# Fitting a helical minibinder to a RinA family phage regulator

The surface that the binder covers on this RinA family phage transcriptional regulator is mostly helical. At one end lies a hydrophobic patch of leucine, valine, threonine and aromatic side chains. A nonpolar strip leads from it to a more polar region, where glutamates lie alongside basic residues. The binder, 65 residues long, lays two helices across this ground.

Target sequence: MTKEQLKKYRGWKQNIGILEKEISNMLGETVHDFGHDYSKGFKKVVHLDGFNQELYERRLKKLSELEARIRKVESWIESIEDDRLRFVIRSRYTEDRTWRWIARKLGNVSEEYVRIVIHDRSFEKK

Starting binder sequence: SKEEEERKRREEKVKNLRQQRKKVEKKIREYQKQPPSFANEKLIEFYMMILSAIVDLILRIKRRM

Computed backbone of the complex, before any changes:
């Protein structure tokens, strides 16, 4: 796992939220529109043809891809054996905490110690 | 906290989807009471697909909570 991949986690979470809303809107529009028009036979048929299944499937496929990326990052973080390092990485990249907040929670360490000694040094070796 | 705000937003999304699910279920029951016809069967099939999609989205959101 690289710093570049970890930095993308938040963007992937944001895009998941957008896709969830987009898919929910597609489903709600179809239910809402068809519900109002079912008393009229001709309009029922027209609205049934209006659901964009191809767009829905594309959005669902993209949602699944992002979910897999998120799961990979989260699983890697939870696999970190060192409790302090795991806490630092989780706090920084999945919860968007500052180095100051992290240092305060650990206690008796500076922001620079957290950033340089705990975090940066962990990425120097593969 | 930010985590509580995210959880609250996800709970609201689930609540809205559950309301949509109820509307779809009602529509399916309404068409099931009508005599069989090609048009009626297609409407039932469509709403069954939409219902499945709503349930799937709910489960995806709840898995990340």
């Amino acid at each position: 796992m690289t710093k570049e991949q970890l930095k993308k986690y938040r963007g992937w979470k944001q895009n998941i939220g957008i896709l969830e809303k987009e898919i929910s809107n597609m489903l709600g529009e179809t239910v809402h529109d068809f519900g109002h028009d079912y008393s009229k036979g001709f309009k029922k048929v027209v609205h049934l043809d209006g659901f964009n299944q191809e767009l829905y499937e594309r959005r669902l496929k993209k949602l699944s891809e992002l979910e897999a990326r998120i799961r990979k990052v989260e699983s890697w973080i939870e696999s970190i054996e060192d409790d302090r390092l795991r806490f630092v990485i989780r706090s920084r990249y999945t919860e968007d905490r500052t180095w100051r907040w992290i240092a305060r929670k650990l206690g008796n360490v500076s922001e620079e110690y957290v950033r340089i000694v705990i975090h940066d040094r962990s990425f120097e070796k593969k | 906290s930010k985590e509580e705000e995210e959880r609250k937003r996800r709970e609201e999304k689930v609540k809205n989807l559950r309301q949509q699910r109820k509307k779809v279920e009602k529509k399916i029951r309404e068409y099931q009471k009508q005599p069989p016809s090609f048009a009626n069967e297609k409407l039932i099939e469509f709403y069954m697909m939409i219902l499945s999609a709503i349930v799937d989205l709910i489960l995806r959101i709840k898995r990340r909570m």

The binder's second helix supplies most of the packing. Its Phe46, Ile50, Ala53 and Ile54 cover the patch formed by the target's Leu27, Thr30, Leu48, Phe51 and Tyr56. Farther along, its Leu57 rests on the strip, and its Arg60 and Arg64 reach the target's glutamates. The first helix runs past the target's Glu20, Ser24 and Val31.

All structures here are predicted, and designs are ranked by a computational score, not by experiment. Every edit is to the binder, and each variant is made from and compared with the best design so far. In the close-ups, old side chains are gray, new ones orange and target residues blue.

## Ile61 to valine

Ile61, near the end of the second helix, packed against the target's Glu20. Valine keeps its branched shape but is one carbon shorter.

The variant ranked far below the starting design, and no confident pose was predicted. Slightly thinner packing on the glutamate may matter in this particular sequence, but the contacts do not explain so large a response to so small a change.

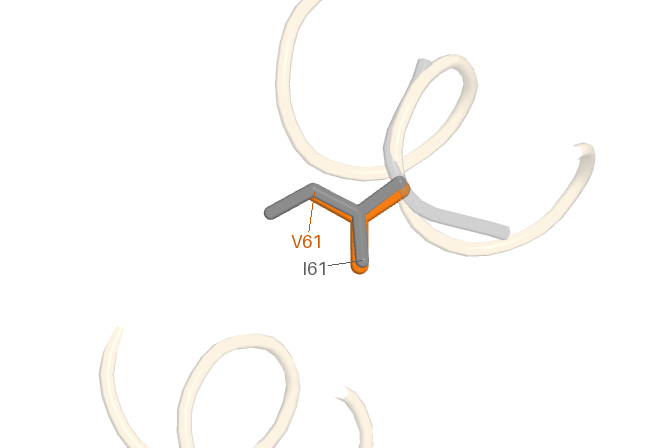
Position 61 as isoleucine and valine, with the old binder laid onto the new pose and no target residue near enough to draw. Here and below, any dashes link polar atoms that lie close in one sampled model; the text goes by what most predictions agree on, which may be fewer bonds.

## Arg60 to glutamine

-*-

■ **WHAT THE TASK ASKS**
Write down exactly the span of lines above from the one containing "## Ile61 to valine" to the one containing "Ile61, near the", both ends included.

■ **RESPONSE TO THE TASK**
## Ile61 to valine

Ile61, near the end of the second helix, packed against the target's Glu20. Valine keeps its branched shape but is one carbon shorter.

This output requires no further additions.